**Prompt:** For this exercise, copy exactly every line from the one holding "Replacing binder L8" through the end of the data, both included. Omit pictures.

══ Input data

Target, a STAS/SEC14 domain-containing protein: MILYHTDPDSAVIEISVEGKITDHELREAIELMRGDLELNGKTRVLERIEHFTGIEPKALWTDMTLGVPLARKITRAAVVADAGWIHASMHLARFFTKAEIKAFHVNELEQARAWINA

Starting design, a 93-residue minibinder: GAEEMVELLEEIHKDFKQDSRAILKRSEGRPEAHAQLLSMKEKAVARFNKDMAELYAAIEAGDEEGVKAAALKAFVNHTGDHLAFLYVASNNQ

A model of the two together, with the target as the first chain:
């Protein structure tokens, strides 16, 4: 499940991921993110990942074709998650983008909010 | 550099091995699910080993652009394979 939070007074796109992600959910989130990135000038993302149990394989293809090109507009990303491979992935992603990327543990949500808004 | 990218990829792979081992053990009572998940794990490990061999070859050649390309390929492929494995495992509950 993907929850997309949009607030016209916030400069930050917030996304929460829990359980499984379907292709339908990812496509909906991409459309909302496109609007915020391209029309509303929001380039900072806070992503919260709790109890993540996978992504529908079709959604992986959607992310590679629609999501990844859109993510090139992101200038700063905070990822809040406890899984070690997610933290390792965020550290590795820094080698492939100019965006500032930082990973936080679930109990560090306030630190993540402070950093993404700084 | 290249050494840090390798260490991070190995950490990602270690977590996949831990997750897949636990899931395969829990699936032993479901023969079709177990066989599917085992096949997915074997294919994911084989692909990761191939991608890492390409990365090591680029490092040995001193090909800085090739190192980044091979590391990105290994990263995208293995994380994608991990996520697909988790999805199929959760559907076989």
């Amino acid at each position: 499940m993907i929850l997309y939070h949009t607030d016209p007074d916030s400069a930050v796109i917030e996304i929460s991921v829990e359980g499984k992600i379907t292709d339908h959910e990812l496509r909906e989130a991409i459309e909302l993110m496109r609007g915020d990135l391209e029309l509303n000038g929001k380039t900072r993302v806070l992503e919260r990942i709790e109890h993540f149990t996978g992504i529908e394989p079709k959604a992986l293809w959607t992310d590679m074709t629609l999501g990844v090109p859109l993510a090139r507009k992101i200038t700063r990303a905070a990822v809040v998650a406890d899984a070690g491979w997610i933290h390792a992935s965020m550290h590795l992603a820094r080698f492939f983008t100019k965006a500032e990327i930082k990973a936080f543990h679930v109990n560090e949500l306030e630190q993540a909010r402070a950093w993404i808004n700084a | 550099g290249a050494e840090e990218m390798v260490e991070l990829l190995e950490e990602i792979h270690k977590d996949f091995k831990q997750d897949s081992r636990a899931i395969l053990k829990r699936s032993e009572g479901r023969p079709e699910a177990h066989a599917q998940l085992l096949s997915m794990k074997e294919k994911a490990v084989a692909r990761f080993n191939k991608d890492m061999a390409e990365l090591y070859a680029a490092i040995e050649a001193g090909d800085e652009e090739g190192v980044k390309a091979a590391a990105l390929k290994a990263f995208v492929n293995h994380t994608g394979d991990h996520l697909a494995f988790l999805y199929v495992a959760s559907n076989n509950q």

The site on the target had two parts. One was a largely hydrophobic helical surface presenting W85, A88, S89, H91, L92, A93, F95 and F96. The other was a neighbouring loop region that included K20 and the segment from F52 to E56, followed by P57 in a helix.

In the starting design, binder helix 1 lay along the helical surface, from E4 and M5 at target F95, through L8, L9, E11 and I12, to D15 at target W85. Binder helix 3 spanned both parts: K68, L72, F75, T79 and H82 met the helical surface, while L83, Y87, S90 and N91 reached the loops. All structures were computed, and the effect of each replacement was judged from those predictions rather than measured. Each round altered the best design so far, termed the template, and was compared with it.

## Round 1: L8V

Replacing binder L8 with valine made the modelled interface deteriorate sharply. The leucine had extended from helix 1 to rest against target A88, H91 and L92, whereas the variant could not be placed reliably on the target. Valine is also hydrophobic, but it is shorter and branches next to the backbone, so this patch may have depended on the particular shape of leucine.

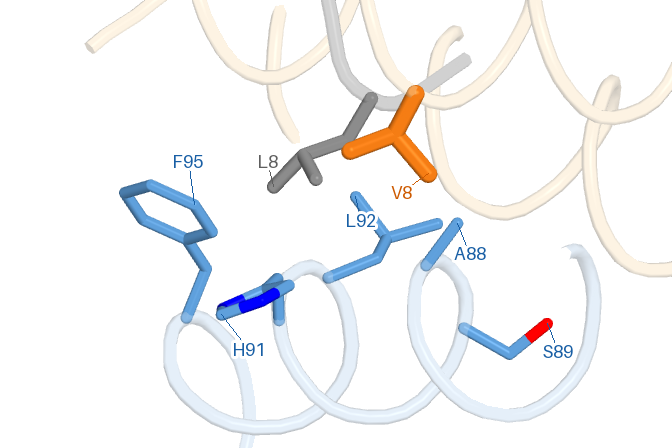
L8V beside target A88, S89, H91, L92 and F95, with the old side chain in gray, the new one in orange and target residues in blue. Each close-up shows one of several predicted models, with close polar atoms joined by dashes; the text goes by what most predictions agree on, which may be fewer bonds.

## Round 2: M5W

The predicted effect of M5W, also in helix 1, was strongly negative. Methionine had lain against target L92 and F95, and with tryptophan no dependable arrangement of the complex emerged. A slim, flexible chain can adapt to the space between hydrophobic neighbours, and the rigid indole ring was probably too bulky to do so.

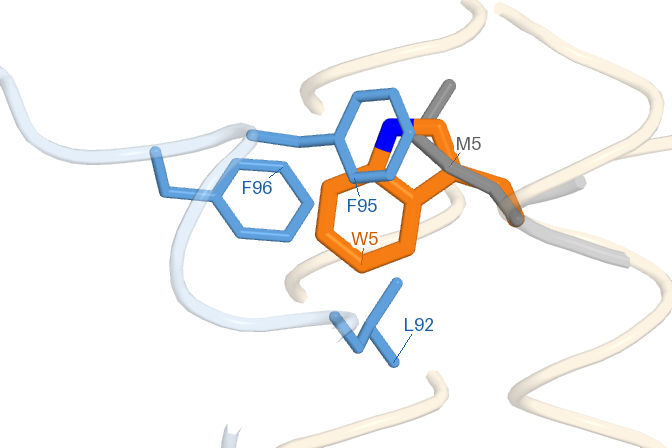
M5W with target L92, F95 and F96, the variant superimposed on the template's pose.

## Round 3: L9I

════

**Result:**
Replacing binder L8 with valine made the modelled interface deteriorate sharply. The leucine had extended from helix 1 to rest against target A88, H91 and L92, whereas the variant could not be placed reliably on the target. Valine is also hydrophobic, but it is shorter and branches next to the backbone, so this patch may have depended on the particular shape of leucine.

L8V beside target A88, S89, H91, L92 and F95, with the old side chain in gray, the new one in orange and target residues in blue. Each close-up shows one of several predicted models, with close polar atoms joined by dashes; the text goes by what most predictions agree on, which may be fewer bonds.

## Round 2: M5W

The predicted effect of M5W, also in helix 1, was strongly negative. Methionine had lain against target L92 and F95, and with tryptophan no dependable arrangement of the complex emerged. A slim, flexible chain can adapt to the space between hydrophobic neighbours, and the rigid indole ring was probably too bulky to do so.

M5W with target L92, F95 and F96, the variant superimposed on the template's pose.

## Round 3: L9I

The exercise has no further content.